XCARCITY: effective digital twins for tomorrow’s low-traffic city

Societal impact
22 June 2023

The sustainable accessibility of urban regions has come under threat from increasing pressure on scarce space. Low-traffic areas designed around smart mobility offer relief. But you need reliable planning models to determine which solutions are effective. With XCARCITY, TNO and more than 30 partners will develop realistic ‘digital twins’ for smart mobility applications, to make even better choices for tomorrow’s liveable city.

The United Nations expects the trend of urbanisation to continue worldwide. It is expected that by 2050, 68% of the world’s citizens will be living in cities. Pressure on the urban environment will therefore increase further, including in the Netherlands. Nearly a million new homes need to be built in the next 10 years, many of them in urban areas, where mobility problems are already visible. Maaike Snelder, Principal Scientist at TNO and associate professor at Delft University of Technology: ‘If you look at traffic jams, parking pressure in cities, and overcrowded public transport, you can see that our accessibility is clearly approaching its limits. With the greater concentration of living, working, leisure, and manufacturing, there’s an increasing need for smart mobility solutions, such as shared cars and hubs, to keep cities accessible and liveable.’

Not only popular measures are needed

However, reducing car use always proves a difficult task for cities. ‘The car also provides a lot of added value for people, such as convenience and freedom. Many people think it’s a cheap form of transport, and they often consider it their fundamental right. And problems don’t arise everywhere – far from it. Cities should focus on neighbourhoods with heavy traffic and look very specifically at alternatives that work for the different sub-target groups,’ says Snelder.

Policymakers who want to work with smart mobility often choose the popular route of introducing new alternatives, she observes. ‘At the same time, you’ll have to take measures that discourage car ownership and use, but these are obviously much less popular. They’re politically sensitive and depend on how the municipal council votes. You can, of course, design new neighbourhoods to be low-traffic from the start. For example, Merwede in Utrecht is even completely car-free. For existing neighbourhoods, this is much more difficult.’

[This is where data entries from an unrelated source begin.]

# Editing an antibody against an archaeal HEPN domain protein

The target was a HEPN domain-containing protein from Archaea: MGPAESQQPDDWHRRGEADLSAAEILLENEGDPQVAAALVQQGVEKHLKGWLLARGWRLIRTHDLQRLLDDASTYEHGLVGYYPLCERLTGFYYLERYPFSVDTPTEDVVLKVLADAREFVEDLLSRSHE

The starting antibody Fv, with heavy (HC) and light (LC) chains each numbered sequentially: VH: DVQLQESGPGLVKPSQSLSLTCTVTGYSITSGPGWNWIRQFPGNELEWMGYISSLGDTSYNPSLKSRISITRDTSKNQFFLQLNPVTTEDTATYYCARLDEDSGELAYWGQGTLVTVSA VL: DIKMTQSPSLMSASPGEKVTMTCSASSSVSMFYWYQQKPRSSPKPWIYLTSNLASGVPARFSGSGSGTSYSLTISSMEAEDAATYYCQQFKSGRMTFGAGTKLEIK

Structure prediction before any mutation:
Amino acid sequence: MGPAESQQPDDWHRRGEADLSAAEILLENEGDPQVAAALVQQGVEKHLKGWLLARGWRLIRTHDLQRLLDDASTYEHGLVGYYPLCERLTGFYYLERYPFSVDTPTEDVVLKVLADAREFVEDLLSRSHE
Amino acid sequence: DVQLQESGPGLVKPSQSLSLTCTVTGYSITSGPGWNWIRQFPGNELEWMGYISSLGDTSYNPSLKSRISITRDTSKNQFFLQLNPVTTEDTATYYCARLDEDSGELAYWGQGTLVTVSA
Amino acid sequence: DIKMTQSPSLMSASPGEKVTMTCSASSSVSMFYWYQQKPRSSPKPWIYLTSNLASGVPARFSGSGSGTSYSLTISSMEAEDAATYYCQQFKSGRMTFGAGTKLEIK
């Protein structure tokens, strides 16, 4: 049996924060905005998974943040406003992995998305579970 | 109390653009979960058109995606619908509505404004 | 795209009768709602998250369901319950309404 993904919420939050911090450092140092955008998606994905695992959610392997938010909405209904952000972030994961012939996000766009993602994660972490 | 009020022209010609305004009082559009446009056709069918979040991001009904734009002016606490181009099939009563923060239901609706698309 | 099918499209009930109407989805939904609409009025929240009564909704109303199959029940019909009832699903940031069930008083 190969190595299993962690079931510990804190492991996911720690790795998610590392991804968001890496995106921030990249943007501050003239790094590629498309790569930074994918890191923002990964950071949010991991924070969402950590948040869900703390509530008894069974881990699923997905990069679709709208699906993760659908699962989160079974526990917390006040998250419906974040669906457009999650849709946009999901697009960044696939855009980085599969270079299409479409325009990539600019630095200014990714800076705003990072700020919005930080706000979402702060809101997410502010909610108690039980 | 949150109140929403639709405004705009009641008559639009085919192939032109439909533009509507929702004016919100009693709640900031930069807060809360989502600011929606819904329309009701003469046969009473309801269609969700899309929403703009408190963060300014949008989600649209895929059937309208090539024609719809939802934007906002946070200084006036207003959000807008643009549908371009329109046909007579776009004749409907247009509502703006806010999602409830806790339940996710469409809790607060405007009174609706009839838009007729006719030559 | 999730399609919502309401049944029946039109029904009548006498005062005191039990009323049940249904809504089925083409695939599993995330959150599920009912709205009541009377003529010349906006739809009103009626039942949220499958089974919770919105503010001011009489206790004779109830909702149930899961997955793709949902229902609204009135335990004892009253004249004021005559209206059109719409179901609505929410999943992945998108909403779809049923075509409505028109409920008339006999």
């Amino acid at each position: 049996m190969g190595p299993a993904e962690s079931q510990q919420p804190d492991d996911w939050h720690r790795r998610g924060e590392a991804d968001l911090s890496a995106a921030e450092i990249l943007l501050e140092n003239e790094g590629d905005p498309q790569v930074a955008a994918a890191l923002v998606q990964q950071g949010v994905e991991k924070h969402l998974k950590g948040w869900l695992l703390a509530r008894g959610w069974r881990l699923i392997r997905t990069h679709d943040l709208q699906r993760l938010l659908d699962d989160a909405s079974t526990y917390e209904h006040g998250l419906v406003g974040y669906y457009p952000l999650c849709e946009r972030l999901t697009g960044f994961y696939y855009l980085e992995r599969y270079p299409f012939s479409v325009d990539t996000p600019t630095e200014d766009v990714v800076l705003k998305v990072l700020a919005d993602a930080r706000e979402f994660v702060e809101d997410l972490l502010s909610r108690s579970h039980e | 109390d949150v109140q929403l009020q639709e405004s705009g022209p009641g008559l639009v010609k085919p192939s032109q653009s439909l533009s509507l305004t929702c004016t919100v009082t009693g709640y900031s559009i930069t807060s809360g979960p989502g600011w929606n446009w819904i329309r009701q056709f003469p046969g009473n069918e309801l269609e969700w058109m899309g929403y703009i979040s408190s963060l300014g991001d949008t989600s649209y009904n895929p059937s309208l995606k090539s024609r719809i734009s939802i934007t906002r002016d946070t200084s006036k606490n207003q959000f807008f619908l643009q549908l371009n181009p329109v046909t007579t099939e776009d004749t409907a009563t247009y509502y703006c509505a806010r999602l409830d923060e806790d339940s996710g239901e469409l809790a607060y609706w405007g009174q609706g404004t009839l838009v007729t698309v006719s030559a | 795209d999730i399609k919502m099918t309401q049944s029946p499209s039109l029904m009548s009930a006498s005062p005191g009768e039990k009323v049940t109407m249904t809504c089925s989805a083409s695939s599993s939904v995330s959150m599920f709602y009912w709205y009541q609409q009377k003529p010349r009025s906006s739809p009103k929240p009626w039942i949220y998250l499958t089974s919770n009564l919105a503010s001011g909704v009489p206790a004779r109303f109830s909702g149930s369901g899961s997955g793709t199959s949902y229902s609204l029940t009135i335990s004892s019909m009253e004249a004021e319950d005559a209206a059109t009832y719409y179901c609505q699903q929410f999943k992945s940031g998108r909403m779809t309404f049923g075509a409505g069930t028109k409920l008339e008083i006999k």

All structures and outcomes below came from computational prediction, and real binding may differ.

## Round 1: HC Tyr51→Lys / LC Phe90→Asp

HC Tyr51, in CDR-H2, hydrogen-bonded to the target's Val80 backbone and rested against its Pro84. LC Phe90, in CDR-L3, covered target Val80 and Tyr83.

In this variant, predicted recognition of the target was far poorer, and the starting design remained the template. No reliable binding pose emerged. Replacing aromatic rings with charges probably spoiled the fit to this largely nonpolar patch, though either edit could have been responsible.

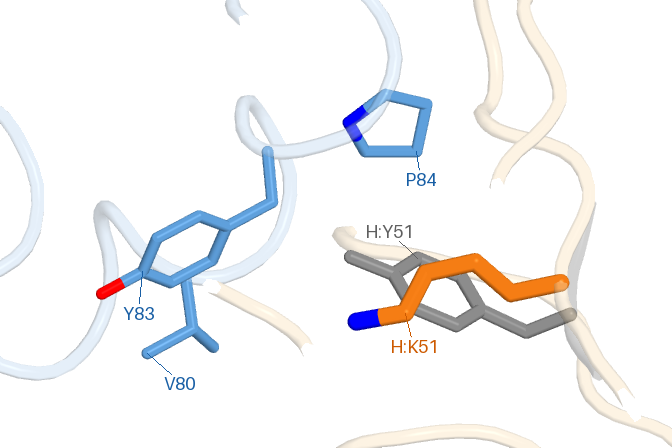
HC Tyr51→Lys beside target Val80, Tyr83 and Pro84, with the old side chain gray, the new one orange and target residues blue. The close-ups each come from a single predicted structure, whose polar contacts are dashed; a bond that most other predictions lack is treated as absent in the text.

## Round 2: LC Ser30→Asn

‘What makes XCARCITY unique is that this project combines a data-driven approach with models, using AI and data assimilation and visualisation methods.’

Maaike Snelders

Principal Scientist

Current models fall short

Current modelling tools are falling short in developing low-traffic cities. ‘Many models have been developed for the construction of new infrastructure projects, for road construction. These have expanded over the years to include public transport and cycling, but new mobility concepts such as shared cars and hubs are not yet included. Current models are also often far too slow to be used in the planning process,’ Snelder explains. The multi-year XCARCITY project is set to change this.

‘What makes XCARCITY unique is that this project combines a data-driven approach with models, using AI and data assimilation and visualisation methods. The digital twins that are used are based on realistic assumptions about the use of smart mobility services, drawn from pilot projects and real-world experiments, and virtual reality. The digital twins are designed to support shared decision-making. Indeed, that’s now the big challenge: you have to take so many different parties into account.’

Extensive experience with Urban Strategy

That is why 33 stakeholders are collaborating in XCARCITY. In addition to TNO, Delft University of Technology, Eindhoven University of Technology, and the University of Twente are also involved as knowledge partners.

TNO focuses on developing digital twins for planning issues. ‘With our Urban Strategy platform, we’ve already gained a lot of experience with interactive planning models. Together with the universities, we’re working on new advanced models for making low-traffic urban environments, which we can then integrate into Urban Strategy. During design sessions with policymakers, we’re already deploying these new models, so that we can design low-traffic areas together with all parties involved in this project: public authorities, area developers, and mobility and traffic service providers. This approach also gives us direct feedback from the field. We learn about these partner’s prerequisites and their business models – all of this has to be brought together.’

Advanced digital twins

In XCARCITY, the models are deliberately applied to three very different sample regions, with very specific characteristics and transport patterns. In Amsterdam, for example, all mobility is focused on the city centre; all traffic from the surrounding area travels to and from the city. In the Rotterdam-The Hague metropolitan region, on the contrary, there are many more journeys criss-crossing the region. Besides these existing urban areas, Almere-Pampus has been chosen as a new area to be developed.

The project will run for five years. Each year, the project team will take a first step towards the future mobility system for the three areas, based on the knowledge gained. The new insights will ultimately lead to the creation of increasingly sophisticated versions of the digital twins.

‘Collaboration of all stakeholders is crucial’

Asked about her personal motivation, Snelder replies: ‘I find it particularly fascinating to see how you can redesign the mobility system, and how this is then received and applied by all the stakeholders. In addition to that substantive challenge, I find it interesting to see how you can develop models and optimisation methods in such a way that you can properly answer these kinds of design questions. Finally, it’s especially exciting to make solutions work well for all target groups involved. That collaboration between policymakers, area planners, and market players will be crucial to making smart mobility work well in practice for urban accessibility.’